How Buyers Are Reacting: Sales Sink, Then Rebound
As supply collapsed in April, so did demand—although it has seen a relatively quick comeback in some markets. The number of homes under contract to be sold plummeted nationally by 43% to about 32,000 during the week ending April 16, as buyers backed away from the market amid skyrocketing unemployment. Sales have since started to recover. While it appears that they declined again at the beginning of May, that is partially due to timing of the Easter holiday.
New Orleans has experienced the sharpest rebound, mirroring its encounter with COVID-19. With new coronavirus cases lower than any of the other three metros, pending sales in New Orleans are now up 2% year-over-year. That follows a record 54% plunge during the first week of April—the same week the metro saw COVID-19 cases peak.
The Seattle metro has also seen a stark comeback, with pending sales now down just 21% following a 55% decline in early April.
“It feels like buyers are keyed up and ready to start looking again. We’ve seen a lot of interest in the last 10 days, compared with crickets just three weeks ago,” said Amber Allin, a Redfin agent in Tacoma, WA, which is part of the Seattle metro area. “The first-time homebuyer market is still really hot, and properties that are in good condition are moving incredibly well.”
Despite the continued rise in COVID-19 cases, demand in Chicago has also shown resilience—albeit not as much as in Seattle or New Orleans. Pending sales are now down just 37%, an improvement from the 58% decline in April.

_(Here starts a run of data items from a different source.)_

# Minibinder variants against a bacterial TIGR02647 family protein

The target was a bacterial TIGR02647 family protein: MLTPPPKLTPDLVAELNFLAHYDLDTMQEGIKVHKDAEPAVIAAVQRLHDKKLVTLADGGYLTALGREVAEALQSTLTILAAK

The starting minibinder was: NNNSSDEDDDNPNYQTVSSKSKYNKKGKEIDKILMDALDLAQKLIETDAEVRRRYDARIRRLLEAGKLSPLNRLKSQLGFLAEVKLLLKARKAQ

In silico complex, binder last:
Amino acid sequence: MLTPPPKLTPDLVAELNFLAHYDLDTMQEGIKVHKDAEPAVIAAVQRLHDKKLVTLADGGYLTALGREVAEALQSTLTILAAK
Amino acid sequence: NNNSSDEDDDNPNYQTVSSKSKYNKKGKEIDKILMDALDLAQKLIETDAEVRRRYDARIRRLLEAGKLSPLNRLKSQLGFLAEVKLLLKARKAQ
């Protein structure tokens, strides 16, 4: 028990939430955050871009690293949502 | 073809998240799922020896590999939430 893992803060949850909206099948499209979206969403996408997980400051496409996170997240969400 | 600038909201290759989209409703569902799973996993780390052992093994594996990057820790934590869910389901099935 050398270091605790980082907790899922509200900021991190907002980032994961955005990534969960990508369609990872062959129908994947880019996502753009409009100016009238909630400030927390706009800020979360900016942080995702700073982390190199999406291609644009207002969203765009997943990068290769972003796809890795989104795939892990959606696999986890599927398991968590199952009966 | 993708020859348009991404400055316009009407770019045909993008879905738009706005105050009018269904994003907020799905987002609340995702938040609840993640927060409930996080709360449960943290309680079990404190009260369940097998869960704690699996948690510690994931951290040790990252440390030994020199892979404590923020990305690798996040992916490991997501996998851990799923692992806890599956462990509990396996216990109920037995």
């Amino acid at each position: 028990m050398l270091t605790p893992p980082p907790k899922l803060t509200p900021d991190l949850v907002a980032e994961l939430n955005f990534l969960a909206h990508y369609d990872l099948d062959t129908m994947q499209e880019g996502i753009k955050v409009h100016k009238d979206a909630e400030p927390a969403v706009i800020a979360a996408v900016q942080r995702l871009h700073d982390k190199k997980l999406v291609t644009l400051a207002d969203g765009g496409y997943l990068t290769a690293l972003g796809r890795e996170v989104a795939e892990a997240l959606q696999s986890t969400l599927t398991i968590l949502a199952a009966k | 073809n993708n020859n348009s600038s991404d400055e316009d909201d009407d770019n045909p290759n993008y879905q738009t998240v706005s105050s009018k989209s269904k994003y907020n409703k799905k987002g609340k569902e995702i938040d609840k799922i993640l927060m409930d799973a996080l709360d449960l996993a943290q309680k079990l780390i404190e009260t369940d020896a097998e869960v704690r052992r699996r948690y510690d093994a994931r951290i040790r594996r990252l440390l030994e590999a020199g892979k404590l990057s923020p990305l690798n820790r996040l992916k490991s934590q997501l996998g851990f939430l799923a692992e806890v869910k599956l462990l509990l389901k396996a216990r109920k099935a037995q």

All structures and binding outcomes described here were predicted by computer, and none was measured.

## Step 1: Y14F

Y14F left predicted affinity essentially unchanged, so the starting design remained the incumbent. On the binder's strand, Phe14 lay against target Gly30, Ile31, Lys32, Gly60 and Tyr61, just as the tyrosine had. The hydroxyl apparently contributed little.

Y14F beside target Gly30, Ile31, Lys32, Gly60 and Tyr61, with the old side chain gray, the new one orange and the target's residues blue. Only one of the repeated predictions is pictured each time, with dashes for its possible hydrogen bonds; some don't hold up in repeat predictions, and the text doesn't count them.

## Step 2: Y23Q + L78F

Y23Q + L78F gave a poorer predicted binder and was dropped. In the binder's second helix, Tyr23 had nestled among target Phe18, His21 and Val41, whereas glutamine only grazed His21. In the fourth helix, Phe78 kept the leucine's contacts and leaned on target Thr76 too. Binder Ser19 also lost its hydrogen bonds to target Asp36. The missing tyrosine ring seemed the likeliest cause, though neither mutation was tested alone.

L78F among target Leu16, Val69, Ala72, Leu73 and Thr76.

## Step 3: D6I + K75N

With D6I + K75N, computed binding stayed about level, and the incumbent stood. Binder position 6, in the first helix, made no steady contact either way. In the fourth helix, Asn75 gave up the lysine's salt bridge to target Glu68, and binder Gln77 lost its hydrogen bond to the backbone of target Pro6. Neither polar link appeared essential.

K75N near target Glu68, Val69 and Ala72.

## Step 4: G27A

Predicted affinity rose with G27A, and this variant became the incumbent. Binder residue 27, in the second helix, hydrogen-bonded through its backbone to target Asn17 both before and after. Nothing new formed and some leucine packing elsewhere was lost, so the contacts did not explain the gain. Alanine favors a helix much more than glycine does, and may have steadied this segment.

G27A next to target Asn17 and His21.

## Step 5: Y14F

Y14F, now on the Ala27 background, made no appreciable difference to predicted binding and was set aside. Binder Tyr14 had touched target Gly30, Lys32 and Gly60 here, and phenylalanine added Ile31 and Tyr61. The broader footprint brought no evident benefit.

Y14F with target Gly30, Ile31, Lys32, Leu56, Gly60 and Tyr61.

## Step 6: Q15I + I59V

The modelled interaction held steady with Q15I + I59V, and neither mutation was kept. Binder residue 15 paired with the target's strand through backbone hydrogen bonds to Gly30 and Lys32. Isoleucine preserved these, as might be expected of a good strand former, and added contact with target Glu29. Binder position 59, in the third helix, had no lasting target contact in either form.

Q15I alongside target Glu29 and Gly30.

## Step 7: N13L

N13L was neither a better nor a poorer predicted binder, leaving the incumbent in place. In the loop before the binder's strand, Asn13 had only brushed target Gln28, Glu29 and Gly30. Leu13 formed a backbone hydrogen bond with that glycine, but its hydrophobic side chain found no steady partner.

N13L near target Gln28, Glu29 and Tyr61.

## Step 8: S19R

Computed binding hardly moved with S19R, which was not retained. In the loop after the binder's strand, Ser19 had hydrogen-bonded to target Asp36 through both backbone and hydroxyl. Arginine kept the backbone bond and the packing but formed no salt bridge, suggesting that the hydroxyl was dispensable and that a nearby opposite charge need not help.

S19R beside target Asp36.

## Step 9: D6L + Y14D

“Chicago’s housing market has felt somewhat insulated from this pandemic,” said local agent Daniel Close. “It’s not universal, but buyers still seem excited to make offers, motivated to fight for homes, and willing to engage in bidding wars. That hasn’t really changed; there are just fewer people in the market.”
Of the four metros in our analysis, Detroit has seen the weakest rebound, with homes under contract now down 70% after bottoming at about 80%. Still, people are buying move-in ready houses at lower price points, according to local agent Orlando.
“Homes going for $250,000 and under are still super competitive,” Orlando said. “One of my clients toured a $215,000 house in Pontiac, MI on a group Zoom call with several other prospective buyers the day it hit the market. Within 30 minutes, there were four offers. The property went for above-asking during a pandemic.”